WORK ITEM: Your answer should be every line of the records that contains the word "binder", copied as it stands.

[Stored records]
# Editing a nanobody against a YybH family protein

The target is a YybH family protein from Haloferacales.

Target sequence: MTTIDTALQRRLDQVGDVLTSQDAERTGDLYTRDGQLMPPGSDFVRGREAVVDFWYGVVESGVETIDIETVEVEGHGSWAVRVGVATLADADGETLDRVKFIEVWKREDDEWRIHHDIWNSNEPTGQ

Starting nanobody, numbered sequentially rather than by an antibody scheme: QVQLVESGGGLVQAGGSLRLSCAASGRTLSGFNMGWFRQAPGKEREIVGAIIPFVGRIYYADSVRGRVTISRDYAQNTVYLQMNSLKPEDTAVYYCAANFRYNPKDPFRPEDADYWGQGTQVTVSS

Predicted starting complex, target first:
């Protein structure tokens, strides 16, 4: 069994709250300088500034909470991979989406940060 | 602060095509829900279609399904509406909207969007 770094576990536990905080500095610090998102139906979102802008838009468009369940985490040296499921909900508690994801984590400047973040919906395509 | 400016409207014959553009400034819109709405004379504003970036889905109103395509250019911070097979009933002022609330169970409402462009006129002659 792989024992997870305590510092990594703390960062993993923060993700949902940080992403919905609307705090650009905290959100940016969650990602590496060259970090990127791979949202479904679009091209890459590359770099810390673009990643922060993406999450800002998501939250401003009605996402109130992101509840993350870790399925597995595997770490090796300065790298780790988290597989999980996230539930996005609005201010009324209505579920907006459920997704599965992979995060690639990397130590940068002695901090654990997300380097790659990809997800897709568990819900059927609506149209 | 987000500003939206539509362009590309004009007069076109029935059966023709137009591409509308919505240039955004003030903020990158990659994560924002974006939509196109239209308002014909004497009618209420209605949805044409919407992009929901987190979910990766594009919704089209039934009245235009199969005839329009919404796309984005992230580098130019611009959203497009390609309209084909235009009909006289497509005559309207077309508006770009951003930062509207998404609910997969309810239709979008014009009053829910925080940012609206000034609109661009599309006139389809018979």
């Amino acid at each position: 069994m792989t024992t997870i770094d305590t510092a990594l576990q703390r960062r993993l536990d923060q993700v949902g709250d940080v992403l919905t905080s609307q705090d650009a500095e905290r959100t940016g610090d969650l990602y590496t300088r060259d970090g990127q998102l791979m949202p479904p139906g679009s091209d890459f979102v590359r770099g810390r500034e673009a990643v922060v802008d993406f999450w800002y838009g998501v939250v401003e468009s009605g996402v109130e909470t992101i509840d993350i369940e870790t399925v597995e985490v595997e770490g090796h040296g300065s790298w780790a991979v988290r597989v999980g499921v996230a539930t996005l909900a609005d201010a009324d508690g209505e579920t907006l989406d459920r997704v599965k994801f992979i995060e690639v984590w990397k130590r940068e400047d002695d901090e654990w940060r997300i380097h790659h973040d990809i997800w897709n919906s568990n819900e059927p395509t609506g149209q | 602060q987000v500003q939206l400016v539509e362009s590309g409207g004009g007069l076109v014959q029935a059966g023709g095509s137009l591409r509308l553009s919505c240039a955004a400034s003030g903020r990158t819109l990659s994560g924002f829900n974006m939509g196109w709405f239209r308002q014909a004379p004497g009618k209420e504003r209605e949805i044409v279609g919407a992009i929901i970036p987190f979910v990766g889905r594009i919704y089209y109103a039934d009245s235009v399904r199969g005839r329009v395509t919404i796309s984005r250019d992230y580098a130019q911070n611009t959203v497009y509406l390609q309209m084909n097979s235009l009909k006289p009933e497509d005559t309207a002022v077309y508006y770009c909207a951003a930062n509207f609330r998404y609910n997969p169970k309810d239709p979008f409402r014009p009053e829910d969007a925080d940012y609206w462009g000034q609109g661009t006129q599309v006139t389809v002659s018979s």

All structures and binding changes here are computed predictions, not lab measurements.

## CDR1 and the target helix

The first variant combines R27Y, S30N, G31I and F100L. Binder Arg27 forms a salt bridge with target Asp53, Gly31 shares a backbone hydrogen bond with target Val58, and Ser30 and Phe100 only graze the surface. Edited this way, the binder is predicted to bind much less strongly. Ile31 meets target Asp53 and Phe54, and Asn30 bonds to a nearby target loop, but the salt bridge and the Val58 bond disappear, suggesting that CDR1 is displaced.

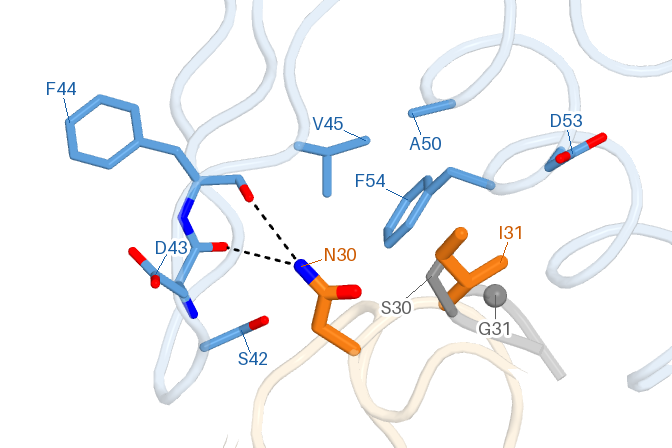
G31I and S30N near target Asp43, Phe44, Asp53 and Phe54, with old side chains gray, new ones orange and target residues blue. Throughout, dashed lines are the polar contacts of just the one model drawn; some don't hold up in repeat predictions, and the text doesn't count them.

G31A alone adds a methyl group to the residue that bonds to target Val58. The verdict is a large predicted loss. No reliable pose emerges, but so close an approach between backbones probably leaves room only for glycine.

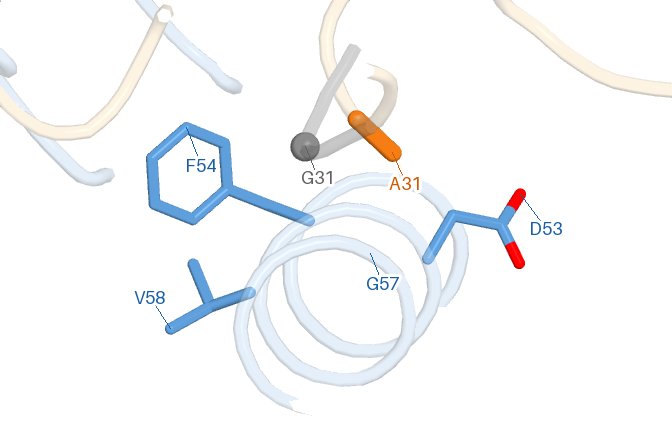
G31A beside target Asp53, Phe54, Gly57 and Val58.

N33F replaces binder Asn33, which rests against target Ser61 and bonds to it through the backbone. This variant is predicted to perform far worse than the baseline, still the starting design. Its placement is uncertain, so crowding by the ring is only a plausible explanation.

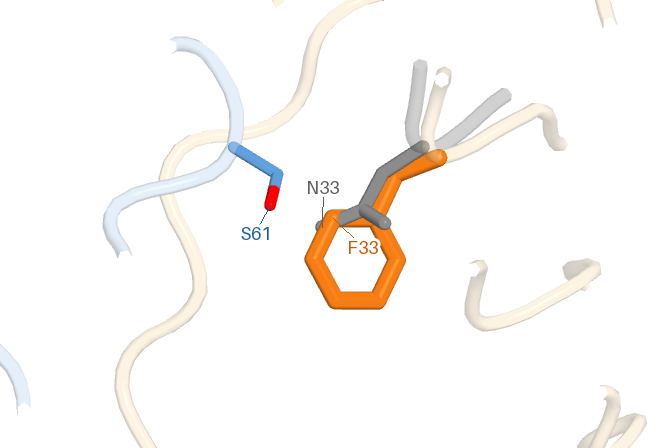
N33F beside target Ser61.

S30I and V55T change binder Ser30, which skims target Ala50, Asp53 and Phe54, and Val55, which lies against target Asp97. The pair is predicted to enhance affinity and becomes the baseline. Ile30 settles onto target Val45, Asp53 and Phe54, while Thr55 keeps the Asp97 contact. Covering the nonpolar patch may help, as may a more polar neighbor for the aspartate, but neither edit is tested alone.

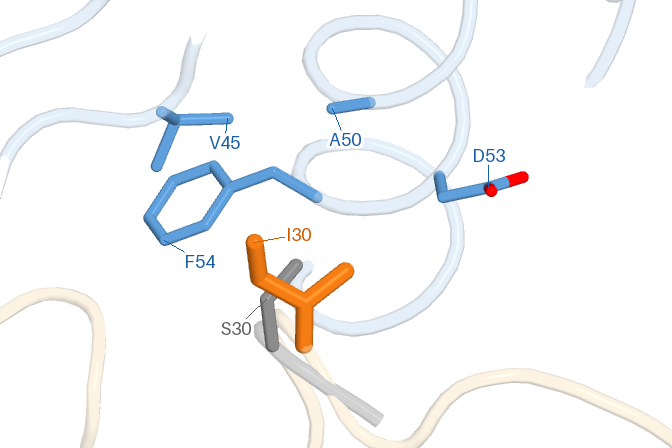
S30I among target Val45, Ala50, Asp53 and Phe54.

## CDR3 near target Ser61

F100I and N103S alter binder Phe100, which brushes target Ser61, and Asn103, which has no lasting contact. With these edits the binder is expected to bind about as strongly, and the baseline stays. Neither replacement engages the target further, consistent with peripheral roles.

ANSWER TO THIS TASK:
The first variant combines R27Y, S30N, G31I and F100L. Binder Arg27 forms a salt bridge with target Asp53, Gly31 shares a backbone hydrogen bond with target Val58, and Ser30 and Phe100 only graze the surface. Edited this way, the binder is predicted to bind much less strongly. Ile31 meets target Asp53 and Phe54, and Asn30 bonds to a nearby target loop, but the salt bridge and the Val58 bond disappear, suggesting that CDR1 is displaced.
N33F replaces binder Asn33, which rests against target Ser61 and bonds to it through the backbone. This variant is predicted to perform far worse than the baseline, still the starting design. Its placement is uncertain, so crowding by the ring is only a plausible explanation.
S30I and V55T change binder Ser30, which skims target Ala50, Asp53 and Phe54, and Val55, which lies against target Asp97. The pair is predicted to enhance affinity and becomes the baseline. Ile30 settles onto target Val45, Asp53 and Phe54, while Thr55 keeps the Asp97 contact. Covering the nonpolar patch may help, as may a more polar neighbor for the aspartate, but neither edit is tested alone.
F100I and N103S alter binder Phe100, which brushes target Ser61, and Asn103, which has no lasting contact. With these edits the binder is expected to bind about as strongly, and the baseline stays. Neither replacement engages the target further, consistent with peripheral roles.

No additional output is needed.